Stored dataset items:
____

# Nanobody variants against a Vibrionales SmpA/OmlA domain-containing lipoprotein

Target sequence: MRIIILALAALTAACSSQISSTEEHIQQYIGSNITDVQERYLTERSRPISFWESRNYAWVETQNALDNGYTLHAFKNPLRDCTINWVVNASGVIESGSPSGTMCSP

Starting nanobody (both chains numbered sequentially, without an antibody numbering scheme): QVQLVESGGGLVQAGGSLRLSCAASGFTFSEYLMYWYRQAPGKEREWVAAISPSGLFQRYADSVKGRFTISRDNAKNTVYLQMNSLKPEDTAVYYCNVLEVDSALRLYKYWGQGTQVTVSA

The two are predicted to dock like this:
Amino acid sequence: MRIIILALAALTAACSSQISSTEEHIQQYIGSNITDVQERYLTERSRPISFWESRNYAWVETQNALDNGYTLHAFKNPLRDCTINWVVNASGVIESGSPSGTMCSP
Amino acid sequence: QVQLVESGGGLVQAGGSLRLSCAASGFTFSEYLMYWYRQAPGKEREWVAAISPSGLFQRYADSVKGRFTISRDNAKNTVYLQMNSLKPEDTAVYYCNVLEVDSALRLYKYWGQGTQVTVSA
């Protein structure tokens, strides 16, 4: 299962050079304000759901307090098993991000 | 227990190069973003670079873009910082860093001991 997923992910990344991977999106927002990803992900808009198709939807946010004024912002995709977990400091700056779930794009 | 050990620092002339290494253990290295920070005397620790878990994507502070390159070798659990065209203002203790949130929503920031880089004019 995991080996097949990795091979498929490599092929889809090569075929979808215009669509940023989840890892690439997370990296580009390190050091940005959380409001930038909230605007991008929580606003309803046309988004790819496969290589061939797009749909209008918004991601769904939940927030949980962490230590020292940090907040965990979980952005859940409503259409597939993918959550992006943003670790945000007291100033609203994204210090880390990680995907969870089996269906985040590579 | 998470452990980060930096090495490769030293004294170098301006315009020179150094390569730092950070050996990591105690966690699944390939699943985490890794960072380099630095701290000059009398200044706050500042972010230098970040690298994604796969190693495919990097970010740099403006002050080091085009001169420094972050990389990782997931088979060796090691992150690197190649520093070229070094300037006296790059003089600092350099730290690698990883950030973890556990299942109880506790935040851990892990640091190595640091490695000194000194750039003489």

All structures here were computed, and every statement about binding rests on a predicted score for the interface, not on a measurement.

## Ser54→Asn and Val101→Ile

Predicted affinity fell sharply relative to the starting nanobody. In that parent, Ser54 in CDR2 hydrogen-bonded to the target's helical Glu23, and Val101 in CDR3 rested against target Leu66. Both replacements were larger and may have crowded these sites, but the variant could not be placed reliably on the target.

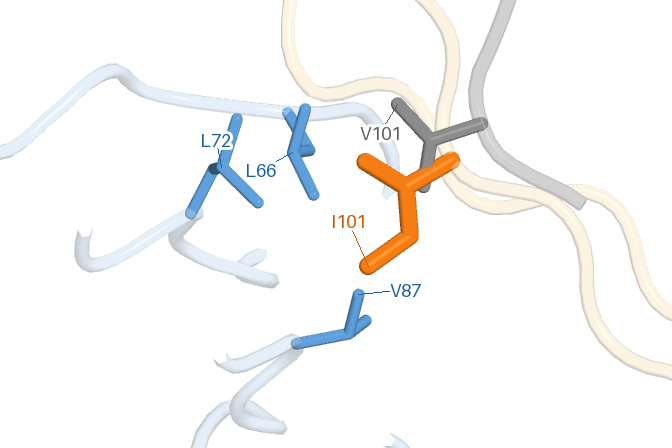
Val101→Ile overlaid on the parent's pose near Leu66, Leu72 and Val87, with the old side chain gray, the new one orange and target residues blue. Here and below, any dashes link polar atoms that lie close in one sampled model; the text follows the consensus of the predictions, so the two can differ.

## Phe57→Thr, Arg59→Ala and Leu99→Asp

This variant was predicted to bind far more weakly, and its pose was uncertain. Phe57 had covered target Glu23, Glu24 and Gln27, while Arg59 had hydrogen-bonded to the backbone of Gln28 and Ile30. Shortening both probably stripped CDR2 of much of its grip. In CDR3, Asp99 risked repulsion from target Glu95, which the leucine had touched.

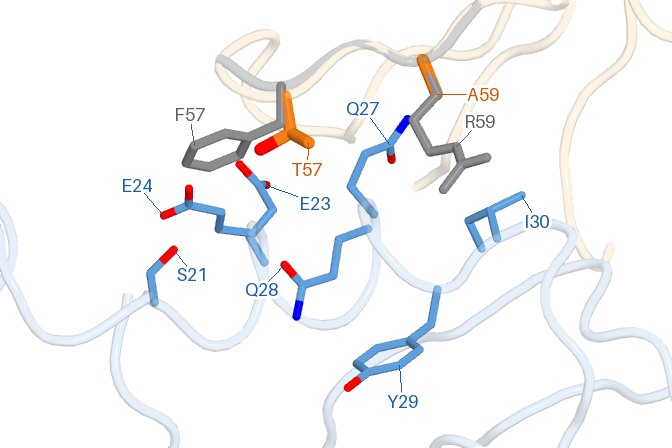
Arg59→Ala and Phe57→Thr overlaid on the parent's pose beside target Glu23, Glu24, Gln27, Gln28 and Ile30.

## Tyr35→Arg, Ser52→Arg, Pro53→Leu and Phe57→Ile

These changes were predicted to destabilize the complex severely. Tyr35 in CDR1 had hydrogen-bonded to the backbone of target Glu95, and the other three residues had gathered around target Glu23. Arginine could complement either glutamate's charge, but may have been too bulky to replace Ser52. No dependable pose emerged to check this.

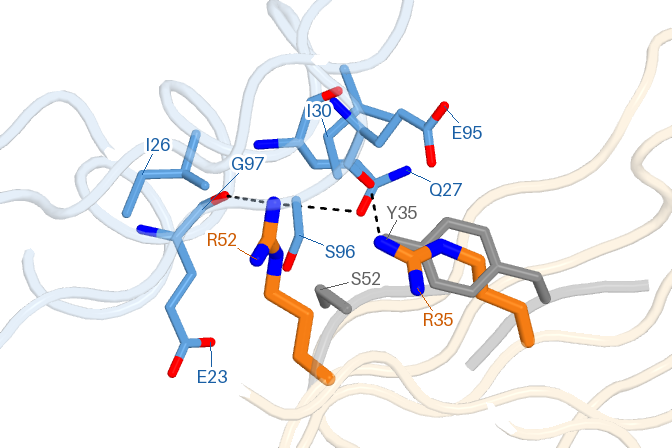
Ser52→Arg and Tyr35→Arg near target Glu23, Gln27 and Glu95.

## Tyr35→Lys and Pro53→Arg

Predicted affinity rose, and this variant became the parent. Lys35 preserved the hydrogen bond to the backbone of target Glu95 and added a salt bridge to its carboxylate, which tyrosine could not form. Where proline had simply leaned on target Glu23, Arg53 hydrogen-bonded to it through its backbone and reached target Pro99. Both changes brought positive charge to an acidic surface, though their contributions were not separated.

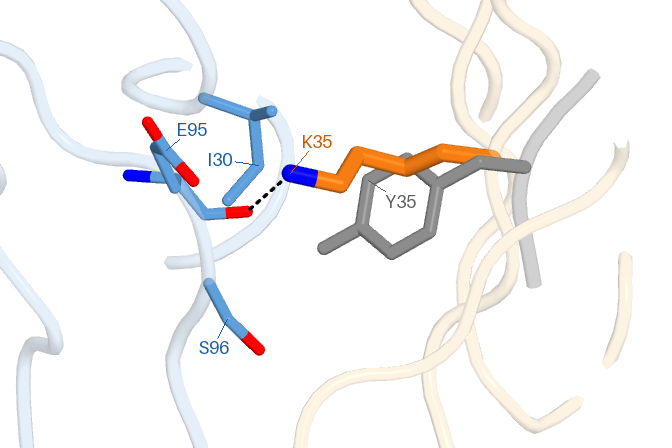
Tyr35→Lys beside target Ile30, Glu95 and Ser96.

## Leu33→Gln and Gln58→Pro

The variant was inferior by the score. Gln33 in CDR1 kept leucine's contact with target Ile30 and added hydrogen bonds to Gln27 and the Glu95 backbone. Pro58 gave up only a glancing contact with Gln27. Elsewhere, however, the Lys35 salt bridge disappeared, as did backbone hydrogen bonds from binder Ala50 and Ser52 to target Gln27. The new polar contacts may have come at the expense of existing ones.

____

Brief
Give the data again exactly as it stands, apart from the pictures.

Task output
# Nanobody variants against a Vibrionales SmpA/OmlA domain-containing lipoprotein

Target sequence: MRIIILALAALTAACSSQISSTEEHIQQYIGSNITDVQERYLTERSRPISFWESRNYAWVETQNALDNGYTLHAFKNPLRDCTINWVVNASGVIESGSPSGTMCSP

Starting nanobody (both chains numbered sequentially, without an antibody numbering scheme): QVQLVESGGGLVQAGGSLRLSCAASGFTFSEYLMYWYRQAPGKEREWVAAISPSGLFQRYADSVKGRFTISRDNAKNTVYLQMNSLKPEDTAVYYCNVLEVDSALRLYKYWGQGTQVTVSA

The two are predicted to dock like this:
Amino acid sequence: MRIIILALAALTAACSSQISSTEEHIQQYIGSNITDVQERYLTERSRPISFWESRNYAWVETQNALDNGYTLHAFKNPLRDCTINWVVNASGVIESGSPSGTMCSP
Amino acid sequence: QVQLVESGGGLVQAGGSLRLSCAASGFTFSEYLMYWYRQAPGKEREWVAAISPSGLFQRYADSVKGRFTISRDNAKNTVYLQMNSLKPEDTAVYYCNVLEVDSALRLYKYWGQGTQVTVSA
């Protein structure tokens, strides 16, 4: 299962050079304000759901307090098993991000 | 227990190069973003670079873009910082860093001991 997923992910990344991977999106927002990803992900808009198709939807946010004024912002995709977990400091700056779930794009 | 050990620092002339290494253990290295920070005397620790878990994507502070390159070798659990065209203002203790949130929503920031880089004019 995991080996097949990795091979498929490599092929889809090569075929979808215009669509940023989840890892690439997370990296580009390190050091940005959380409001930038909230605007991008929580606003309803046309988004790819496969290589061939797009749909209008918004991601769904939940927030949980962490230590020292940090907040965990979980952005859940409503259409597939993918959550992006943003670790945000007291100033609203994204210090880390990680995907969870089996269906985040590579 | 998470452990980060930096090495490769030293004294170098301006315009020179150094390569730092950070050996990591105690966690699944390939699943985490890794960072380099630095701290000059009398200044706050500042972010230098970040690298994604796969190693495919990097970010740099403006002050080091085009001169420094972050990389990782997931088979060796090691992150690197190649520093070229070094300037006296790059003089600092350099730290690698990883950030973890556990299942109880506790935040851990892990640091190595640091490695000194000194750039003489």

All structures here were computed, and every statement about binding rests on a predicted score for the interface, not on a measurement.

## Ser54→Asn and Val101→Ile

Predicted affinity fell sharply relative to the starting nanobody. In that parent, Ser54 in CDR2 hydrogen-bonded to the target's helical Glu23, and Val101 in CDR3 rested against target Leu66. Both replacements were larger and may have crowded these sites, but the variant could not be placed reliably on the target.

Val101→Ile overlaid on the parent's pose near Leu66, Leu72 and Val87, with the old side chain gray, the new one orange and target residues blue. Here and below, any dashes link polar atoms that lie close in one sampled model; the text follows the consensus of the predictions, so the two can differ.

## Phe57→Thr, Arg59→Ala and Leu99→Asp

This variant was predicted to bind far more weakly, and its pose was uncertain. Phe57 had covered target Glu23, Glu24 and Gln27, while Arg59 had hydrogen-bonded to the backbone of Gln28 and Ile30. Shortening both probably stripped CDR2 of much of its grip. In CDR3, Asp99 risked repulsion from target Glu95, which the leucine had touched.

Arg59→Ala and Phe57→Thr overlaid on the parent's pose beside target Glu23, Glu24, Gln27, Gln28 and Ile30.

## Tyr35→Arg, Ser52→Arg, Pro53→Leu and Phe57→Ile

These changes were predicted to destabilize the complex severely. Tyr35 in CDR1 had hydrogen-bonded to the backbone of target Glu95, and the other three residues had gathered around target Glu23. Arginine could complement either glutamate's charge, but may have been too bulky to replace Ser52. No dependable pose emerged to check this.

Ser52→Arg and Tyr35→Arg near target Glu23, Gln27 and Glu95.

## Tyr35→Lys and Pro53→Arg

Predicted affinity rose, and this variant became the parent. Lys35 preserved the hydrogen bond to the backbone of target Glu95 and added a salt bridge to its carboxylate, which tyrosine could not form. Where proline had simply leaned on target Glu23, Arg53 hydrogen-bonded to it through its backbone and reached target Pro99. Both changes brought positive charge to an acidic surface, though their contributions were not separated.

Tyr35→Lys beside target Ile30, Glu95 and Ser96.

## Leu33→Gln and Gln58→Pro

The variant was inferior by the score. Gln33 in CDR1 kept leucine's contact with target Ile30 and added hydrogen bonds to Gln27 and the Glu95 backbone. Pro58 gave up only a glancing contact with Gln27. Elsewhere, however, the Lys35 salt bridge disappeared, as did backbone hydrogen bonds from binder Ala50 and Ser52 to target Gln27. The new polar contacts may have come at the expense of existing ones.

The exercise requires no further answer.